The machine, and how good these pictures are
This was a Siemens MAGNETOM Sola, a 1.5-tesla scanner from 2018, a current-generation example of the most common kind of MRI on earth. The "tesla" number is the magnet's field strength, and it is the biggest single lever on image quality: more field means more signal, which means a cleaner picture for the same time in the bore. The rough ladder:
- 0.2–0.55 T, low field. Open and accessibility scanners; historically noisy and soft, though modern 0.55 T units with AI reconstruction are catching up fast.
- 1.5 T, the workhorse. The large majority of clinical scans on earth. This is mine.
- 3 T, high field. Roughly double the signal: sharper images, or the same image faster. Common in academic and newer centers.
- 7 T and up, ultra-high. Cleared for clinical head and limb scans only in 2017, and still rare, mostly research. It resolves fine cortical and vascular detail you simply cannot see at 1.5 T. The research frontier runs to 10.5 T, and an 11.7 T scanner in France has now imaged a living human brain.

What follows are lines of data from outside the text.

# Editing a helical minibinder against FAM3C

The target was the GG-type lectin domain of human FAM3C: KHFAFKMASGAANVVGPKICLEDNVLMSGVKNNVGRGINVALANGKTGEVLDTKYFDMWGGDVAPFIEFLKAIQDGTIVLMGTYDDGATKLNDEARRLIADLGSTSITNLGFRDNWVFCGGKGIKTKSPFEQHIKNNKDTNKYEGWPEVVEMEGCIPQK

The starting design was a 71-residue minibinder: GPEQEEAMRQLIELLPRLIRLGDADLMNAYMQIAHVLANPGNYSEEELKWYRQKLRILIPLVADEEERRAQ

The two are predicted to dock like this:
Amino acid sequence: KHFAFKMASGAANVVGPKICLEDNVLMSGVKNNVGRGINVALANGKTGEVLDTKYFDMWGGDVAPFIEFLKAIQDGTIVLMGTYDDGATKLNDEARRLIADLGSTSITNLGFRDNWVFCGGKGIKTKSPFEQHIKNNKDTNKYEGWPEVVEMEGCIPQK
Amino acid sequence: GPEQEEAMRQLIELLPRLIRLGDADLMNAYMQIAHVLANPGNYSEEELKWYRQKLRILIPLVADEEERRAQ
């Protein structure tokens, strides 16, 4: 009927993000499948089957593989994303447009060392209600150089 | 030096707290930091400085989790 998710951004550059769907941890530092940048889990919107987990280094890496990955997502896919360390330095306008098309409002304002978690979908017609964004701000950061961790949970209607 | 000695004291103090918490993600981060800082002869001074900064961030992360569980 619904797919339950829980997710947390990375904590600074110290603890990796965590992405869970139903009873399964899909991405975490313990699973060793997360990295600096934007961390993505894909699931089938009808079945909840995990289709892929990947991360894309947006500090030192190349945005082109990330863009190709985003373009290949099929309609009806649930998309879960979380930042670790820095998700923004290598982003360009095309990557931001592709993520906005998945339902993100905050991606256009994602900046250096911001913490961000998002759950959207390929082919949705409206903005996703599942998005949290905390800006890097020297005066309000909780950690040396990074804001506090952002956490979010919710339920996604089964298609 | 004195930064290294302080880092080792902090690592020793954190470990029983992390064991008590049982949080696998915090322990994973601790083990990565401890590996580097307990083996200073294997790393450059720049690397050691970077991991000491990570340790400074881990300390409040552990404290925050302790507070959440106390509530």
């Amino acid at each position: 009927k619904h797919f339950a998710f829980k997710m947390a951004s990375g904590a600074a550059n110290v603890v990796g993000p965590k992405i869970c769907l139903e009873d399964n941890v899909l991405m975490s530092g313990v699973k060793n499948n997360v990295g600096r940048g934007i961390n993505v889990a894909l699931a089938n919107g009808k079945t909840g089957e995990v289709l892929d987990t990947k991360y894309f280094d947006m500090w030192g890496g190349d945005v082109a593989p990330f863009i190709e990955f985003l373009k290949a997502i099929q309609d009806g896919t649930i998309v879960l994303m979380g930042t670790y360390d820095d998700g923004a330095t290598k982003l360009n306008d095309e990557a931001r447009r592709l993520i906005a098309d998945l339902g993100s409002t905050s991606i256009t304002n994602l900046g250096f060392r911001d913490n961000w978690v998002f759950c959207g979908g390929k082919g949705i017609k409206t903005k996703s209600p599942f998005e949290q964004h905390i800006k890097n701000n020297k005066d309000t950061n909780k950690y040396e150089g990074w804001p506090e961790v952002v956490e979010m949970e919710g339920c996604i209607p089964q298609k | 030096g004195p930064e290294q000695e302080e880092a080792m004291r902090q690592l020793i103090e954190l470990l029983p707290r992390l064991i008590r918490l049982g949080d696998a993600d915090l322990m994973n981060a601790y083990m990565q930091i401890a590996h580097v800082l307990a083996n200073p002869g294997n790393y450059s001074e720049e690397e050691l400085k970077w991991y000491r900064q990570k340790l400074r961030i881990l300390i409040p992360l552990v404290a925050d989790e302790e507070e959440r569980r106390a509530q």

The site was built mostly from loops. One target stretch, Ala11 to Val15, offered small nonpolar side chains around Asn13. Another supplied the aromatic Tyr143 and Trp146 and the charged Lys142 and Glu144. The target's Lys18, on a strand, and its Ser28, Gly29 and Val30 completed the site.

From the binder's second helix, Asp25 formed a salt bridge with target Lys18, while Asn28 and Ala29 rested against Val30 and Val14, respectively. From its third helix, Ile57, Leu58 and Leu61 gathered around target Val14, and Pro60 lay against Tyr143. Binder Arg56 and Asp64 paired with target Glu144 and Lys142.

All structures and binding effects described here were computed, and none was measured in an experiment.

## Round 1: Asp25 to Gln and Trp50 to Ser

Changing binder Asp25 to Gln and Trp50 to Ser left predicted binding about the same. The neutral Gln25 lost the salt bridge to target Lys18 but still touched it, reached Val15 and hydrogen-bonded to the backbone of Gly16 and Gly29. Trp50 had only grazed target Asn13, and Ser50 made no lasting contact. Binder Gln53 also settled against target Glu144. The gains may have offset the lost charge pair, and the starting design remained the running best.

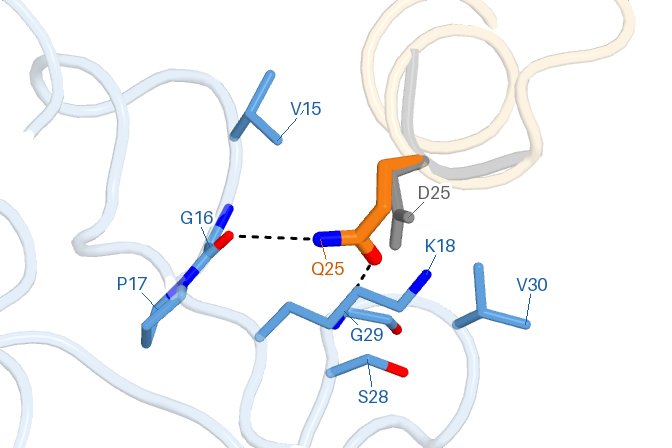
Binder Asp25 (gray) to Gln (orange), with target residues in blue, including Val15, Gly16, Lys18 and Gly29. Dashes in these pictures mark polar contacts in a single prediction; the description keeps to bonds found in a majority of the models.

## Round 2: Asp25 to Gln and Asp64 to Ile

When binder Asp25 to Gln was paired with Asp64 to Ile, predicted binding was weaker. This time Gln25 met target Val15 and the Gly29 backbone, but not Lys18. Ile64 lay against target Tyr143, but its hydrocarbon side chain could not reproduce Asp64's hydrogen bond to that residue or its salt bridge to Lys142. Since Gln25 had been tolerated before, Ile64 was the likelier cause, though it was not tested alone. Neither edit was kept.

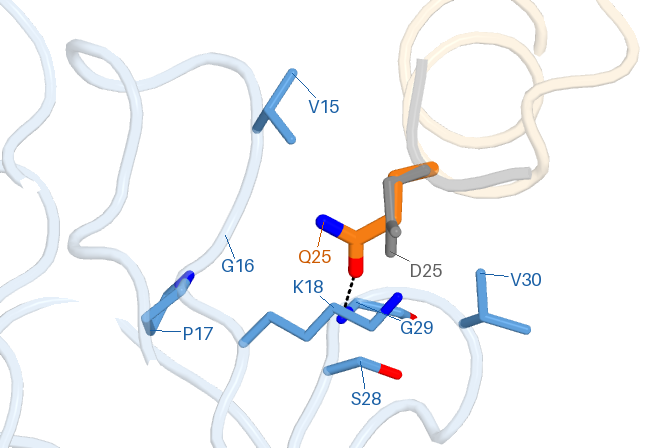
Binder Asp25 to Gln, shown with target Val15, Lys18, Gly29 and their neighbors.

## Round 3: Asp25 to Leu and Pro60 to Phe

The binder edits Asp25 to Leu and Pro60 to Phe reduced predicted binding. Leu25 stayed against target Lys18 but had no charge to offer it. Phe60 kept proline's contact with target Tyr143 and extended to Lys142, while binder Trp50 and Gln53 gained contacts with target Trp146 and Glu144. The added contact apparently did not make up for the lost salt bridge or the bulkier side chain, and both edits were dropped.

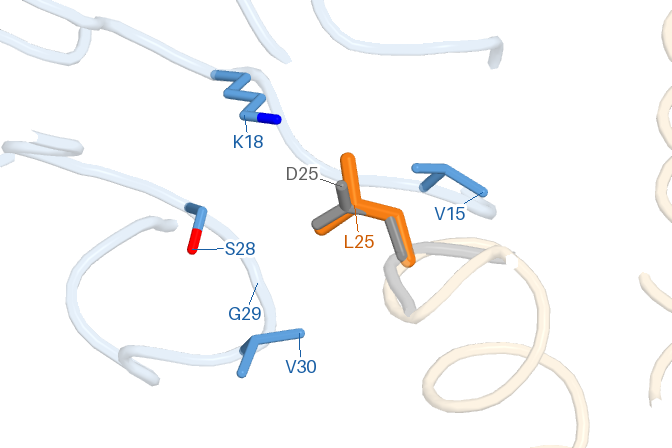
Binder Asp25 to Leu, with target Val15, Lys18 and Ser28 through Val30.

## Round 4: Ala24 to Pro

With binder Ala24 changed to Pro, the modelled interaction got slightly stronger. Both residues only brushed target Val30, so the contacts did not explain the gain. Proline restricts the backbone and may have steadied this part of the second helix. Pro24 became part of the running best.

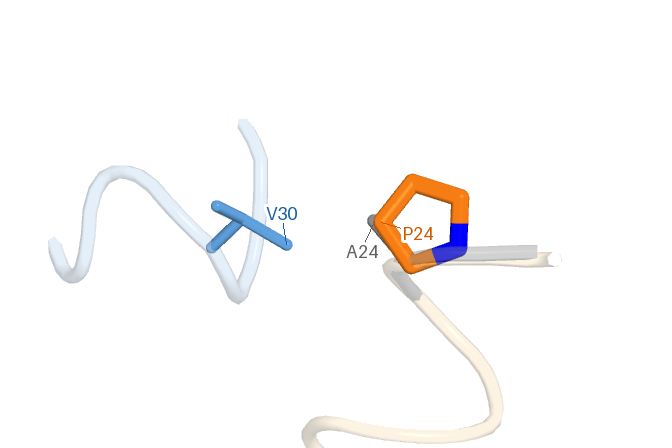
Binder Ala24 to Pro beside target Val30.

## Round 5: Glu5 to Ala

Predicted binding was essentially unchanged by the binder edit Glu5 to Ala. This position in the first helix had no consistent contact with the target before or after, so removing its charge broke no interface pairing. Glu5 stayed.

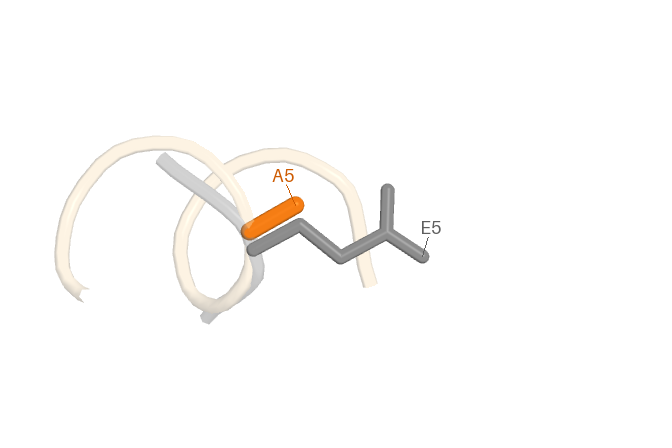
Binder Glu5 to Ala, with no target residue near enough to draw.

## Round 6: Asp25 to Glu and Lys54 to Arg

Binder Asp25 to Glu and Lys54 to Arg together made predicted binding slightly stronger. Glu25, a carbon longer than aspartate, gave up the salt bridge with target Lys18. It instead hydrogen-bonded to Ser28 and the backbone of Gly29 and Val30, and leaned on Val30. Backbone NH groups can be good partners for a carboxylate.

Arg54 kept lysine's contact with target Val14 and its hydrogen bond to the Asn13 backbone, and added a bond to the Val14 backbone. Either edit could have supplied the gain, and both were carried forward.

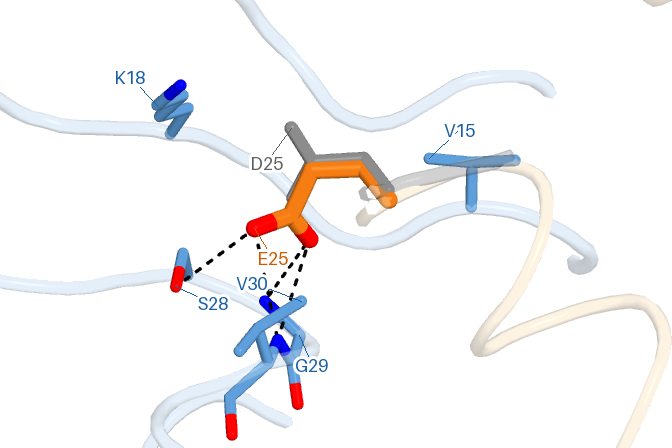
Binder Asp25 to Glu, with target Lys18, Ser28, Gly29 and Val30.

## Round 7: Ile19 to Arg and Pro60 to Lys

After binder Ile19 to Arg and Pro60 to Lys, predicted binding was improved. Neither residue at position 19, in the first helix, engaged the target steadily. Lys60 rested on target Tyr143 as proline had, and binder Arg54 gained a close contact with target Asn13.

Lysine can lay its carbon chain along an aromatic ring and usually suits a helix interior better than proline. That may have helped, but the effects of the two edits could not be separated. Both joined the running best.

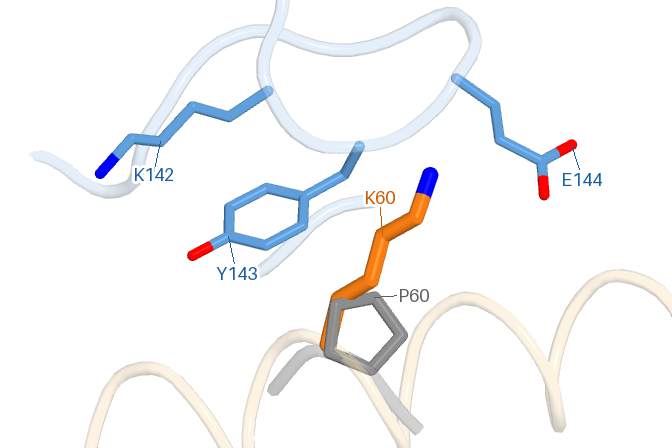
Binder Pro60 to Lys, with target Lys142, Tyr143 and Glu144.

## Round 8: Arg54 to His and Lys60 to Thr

So mine sits in the middle, but it is a good example of the middle. The slices are genuinely sharp, down to about 0.3 mm within the plane, which for 2D brain and spine rivals what a 3 T machine produces. Against a 3 T or 7 T the real gap is high-resolution 3D; against old or low-field units it is far ahead. And the honest part: the machine was never the reason the 3D took work, the protocol was. A diagnostic scan deliberately trades 3D for thin, sharp 2D slices, because that is what a radiologist reads. The Sola could have shot a high-resolution 3D sequence in one pass. Nobody ordered one, because nobody needed a 3D model of my head that day. I did.
Built from the raw DICOM with Python (pydicom, NumPy, SciPy, scikit-image, nibabel, a neural-net skull-strip, and trimesh for the meshes) and rendered in your browser with NiiVue and a hand-written slice viewer. No server, no plugins.